> YOUR TASK
Restate word for word the lines below from the one that has "## 2. Val55Leu" through the one that has "## 3. Glu5Ile", keeping both and dropping all pictures.

(Beginning of SOURCE RECORDS)

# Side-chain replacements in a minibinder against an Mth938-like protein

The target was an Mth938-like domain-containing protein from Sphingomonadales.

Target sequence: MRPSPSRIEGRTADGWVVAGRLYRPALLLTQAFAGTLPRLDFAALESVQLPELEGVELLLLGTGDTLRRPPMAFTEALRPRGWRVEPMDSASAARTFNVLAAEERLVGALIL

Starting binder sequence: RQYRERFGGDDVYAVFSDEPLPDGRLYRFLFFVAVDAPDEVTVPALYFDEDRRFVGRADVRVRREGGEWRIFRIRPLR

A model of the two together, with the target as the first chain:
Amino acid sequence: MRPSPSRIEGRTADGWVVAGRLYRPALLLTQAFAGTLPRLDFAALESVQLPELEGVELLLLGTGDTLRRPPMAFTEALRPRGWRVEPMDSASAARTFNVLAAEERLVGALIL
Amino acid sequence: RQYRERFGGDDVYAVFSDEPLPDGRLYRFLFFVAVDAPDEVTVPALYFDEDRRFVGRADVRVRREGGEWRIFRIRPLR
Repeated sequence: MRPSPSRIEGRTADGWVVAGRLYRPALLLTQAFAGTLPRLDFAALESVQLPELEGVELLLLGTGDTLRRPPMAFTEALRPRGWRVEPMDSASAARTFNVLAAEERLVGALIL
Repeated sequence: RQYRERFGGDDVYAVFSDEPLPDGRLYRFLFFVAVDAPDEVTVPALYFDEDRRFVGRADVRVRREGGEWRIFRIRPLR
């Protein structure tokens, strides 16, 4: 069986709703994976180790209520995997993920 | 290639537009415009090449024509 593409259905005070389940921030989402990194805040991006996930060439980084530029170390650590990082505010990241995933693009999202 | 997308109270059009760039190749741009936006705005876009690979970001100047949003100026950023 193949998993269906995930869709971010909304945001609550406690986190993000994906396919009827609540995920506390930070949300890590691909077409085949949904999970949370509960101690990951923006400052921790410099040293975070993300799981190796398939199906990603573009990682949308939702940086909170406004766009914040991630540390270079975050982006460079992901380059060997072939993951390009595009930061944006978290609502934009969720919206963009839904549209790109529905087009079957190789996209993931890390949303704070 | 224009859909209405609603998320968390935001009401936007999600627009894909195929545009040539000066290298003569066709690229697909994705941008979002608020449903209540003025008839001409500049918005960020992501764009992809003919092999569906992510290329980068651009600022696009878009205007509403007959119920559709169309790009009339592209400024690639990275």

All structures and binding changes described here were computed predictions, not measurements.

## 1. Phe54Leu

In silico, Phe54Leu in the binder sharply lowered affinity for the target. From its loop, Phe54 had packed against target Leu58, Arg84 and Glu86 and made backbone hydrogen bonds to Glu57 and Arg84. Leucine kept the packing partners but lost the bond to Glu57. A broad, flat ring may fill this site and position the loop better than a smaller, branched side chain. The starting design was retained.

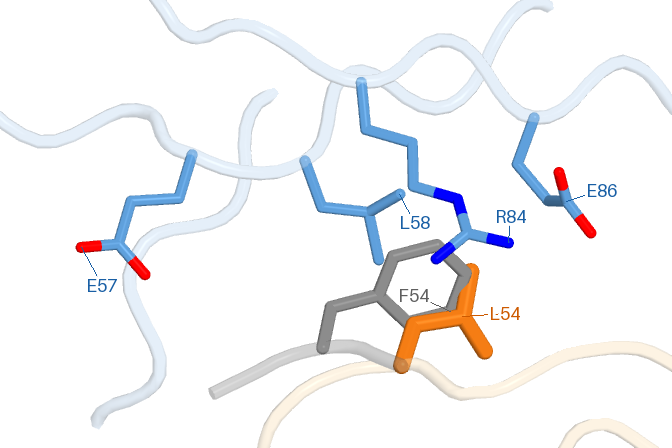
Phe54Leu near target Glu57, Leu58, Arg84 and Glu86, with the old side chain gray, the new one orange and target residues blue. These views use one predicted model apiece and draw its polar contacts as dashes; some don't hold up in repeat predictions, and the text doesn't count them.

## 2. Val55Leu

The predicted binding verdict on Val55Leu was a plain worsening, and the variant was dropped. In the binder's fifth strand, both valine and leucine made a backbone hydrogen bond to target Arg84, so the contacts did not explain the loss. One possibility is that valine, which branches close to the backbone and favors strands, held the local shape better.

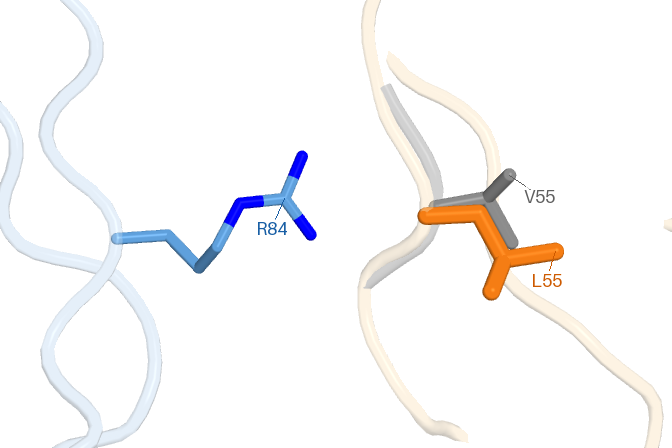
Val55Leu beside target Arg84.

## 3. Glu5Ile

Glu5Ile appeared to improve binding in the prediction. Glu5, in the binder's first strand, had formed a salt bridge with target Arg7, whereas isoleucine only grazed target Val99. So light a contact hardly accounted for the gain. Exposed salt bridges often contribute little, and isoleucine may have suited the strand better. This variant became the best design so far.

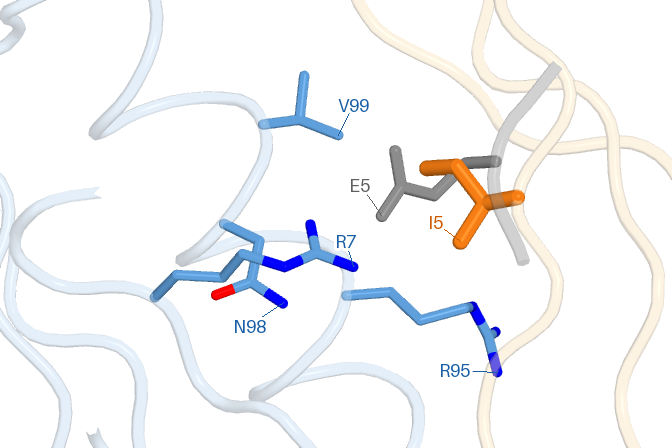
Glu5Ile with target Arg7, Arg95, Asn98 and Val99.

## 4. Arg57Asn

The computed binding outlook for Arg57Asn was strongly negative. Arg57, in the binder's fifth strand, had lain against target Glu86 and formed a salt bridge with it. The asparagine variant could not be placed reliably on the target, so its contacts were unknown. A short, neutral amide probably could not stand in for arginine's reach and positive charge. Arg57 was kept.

(End of SOURCE RECORDS)

> SOLUTION
## 2. Val55Leu

The predicted binding verdict on Val55Leu was a plain worsening, and the variant was dropped. In the binder's fifth strand, both valine and leucine made a backbone hydrogen bond to target Arg84, so the contacts did not explain the loss. One possibility is that valine, which branches close to the backbone and favors strands, held the local shape better.

Val55Leu beside target Arg84.

## 3. Glu5Ile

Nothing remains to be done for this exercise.